___ Source records ___

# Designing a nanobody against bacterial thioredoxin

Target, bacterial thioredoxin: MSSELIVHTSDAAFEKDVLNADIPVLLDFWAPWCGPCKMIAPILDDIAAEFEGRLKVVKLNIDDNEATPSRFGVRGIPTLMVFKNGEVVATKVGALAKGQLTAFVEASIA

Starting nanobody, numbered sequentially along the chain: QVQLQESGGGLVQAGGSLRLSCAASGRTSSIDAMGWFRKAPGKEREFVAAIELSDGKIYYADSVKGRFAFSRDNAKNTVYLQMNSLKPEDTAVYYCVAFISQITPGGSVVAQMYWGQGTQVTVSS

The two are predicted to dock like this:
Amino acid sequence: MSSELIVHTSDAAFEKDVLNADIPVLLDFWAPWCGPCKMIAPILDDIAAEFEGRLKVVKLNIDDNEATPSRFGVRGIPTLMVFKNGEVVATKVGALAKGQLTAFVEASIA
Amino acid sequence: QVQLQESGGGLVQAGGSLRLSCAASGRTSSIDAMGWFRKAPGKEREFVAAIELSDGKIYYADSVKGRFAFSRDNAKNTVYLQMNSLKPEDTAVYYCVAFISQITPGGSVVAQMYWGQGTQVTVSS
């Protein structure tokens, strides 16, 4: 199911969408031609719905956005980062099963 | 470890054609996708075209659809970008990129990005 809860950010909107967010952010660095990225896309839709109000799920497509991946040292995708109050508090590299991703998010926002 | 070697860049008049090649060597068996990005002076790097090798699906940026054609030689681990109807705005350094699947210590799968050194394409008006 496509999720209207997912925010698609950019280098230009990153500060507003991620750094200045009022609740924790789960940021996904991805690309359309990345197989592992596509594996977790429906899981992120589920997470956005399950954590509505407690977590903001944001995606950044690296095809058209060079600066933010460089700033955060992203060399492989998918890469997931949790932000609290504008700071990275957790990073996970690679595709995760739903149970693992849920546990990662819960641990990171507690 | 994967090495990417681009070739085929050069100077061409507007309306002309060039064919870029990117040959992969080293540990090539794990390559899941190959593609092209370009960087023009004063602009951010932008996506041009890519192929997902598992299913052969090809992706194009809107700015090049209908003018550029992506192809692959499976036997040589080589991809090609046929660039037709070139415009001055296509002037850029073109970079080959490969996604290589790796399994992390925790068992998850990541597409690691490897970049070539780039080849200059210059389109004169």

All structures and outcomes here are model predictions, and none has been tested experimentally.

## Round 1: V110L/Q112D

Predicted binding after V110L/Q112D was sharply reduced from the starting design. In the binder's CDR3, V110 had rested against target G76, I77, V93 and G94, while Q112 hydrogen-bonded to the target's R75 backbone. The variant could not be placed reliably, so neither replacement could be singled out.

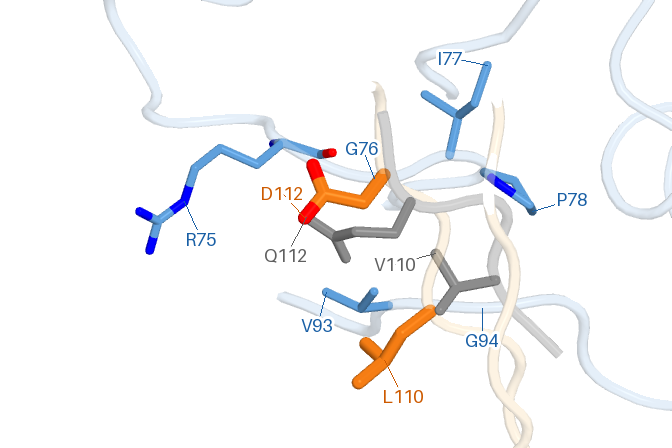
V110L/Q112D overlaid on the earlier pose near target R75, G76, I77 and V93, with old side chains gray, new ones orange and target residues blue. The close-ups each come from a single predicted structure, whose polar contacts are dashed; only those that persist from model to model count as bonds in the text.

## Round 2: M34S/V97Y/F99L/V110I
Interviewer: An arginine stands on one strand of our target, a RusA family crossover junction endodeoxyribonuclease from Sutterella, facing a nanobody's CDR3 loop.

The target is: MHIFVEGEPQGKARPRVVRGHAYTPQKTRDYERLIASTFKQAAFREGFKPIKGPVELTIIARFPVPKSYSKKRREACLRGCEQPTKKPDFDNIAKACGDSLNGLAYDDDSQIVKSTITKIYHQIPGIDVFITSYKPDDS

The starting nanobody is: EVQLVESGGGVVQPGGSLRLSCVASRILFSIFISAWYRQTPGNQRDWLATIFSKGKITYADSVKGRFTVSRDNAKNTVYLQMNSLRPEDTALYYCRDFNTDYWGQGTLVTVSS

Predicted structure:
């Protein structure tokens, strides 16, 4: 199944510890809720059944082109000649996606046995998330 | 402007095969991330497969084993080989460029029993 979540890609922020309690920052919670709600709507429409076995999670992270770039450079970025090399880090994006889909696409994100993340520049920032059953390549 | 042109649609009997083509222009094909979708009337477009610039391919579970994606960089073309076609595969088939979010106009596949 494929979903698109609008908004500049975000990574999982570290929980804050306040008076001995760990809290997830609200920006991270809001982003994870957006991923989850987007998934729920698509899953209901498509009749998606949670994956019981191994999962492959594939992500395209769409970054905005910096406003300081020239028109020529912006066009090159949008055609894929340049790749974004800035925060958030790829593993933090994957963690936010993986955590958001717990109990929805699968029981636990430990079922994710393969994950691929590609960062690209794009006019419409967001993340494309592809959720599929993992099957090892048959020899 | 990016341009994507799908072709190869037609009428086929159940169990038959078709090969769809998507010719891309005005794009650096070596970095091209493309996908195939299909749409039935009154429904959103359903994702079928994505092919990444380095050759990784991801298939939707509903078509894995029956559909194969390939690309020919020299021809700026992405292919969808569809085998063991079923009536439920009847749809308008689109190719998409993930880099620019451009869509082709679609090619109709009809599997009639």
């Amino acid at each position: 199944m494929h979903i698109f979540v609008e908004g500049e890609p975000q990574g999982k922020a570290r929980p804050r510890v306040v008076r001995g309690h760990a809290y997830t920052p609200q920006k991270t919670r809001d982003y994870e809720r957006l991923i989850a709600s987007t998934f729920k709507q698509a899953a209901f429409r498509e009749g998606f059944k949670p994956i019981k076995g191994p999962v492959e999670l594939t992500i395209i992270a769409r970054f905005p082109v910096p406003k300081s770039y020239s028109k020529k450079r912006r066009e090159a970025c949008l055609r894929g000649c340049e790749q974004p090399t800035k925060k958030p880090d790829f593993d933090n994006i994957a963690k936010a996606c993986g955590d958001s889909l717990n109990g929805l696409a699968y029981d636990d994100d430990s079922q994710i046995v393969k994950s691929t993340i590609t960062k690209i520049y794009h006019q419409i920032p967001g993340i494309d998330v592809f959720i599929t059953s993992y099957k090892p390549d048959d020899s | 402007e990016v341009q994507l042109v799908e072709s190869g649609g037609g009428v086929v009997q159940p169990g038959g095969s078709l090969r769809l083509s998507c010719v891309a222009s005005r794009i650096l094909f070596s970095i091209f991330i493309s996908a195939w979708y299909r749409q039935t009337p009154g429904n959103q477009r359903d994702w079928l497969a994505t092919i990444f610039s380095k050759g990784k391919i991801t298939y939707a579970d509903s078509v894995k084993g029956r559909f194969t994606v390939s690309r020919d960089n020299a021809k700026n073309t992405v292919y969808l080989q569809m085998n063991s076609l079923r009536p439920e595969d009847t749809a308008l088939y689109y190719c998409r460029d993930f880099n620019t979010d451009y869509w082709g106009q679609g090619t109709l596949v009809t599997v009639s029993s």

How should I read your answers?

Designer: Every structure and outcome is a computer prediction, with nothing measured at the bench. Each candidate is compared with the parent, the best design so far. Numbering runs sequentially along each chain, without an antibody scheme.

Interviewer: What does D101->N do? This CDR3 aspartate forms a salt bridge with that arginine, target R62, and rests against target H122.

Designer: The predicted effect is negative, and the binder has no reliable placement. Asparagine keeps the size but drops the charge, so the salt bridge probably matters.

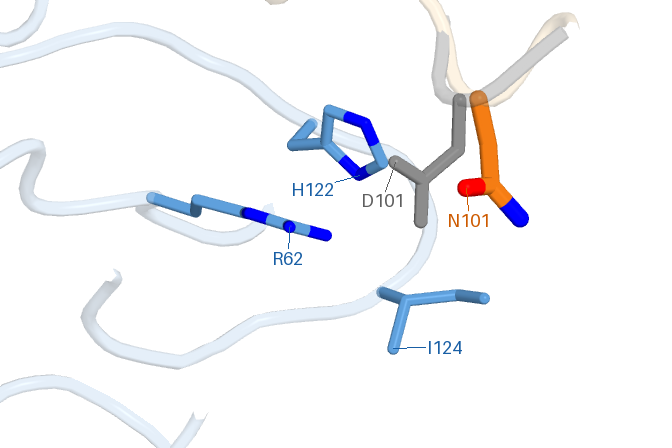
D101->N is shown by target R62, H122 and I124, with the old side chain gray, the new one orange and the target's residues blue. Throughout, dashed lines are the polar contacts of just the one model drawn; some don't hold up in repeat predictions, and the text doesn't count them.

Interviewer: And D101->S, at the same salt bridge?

___

__About this exercise__
Copy out each line of the data that includes the string "Interviewer".

__Solution to this task__
Interviewer: An arginine stands on one strand of our target, a RusA family crossover junction endodeoxyribonuclease from Sutterella, facing a nanobody's CDR3 loop.
Interviewer: What does D101->N do? This CDR3 aspartate forms a salt bridge with that arginine, target R62, and rests against target H122.
Interviewer: And D101->S, at the same salt bridge?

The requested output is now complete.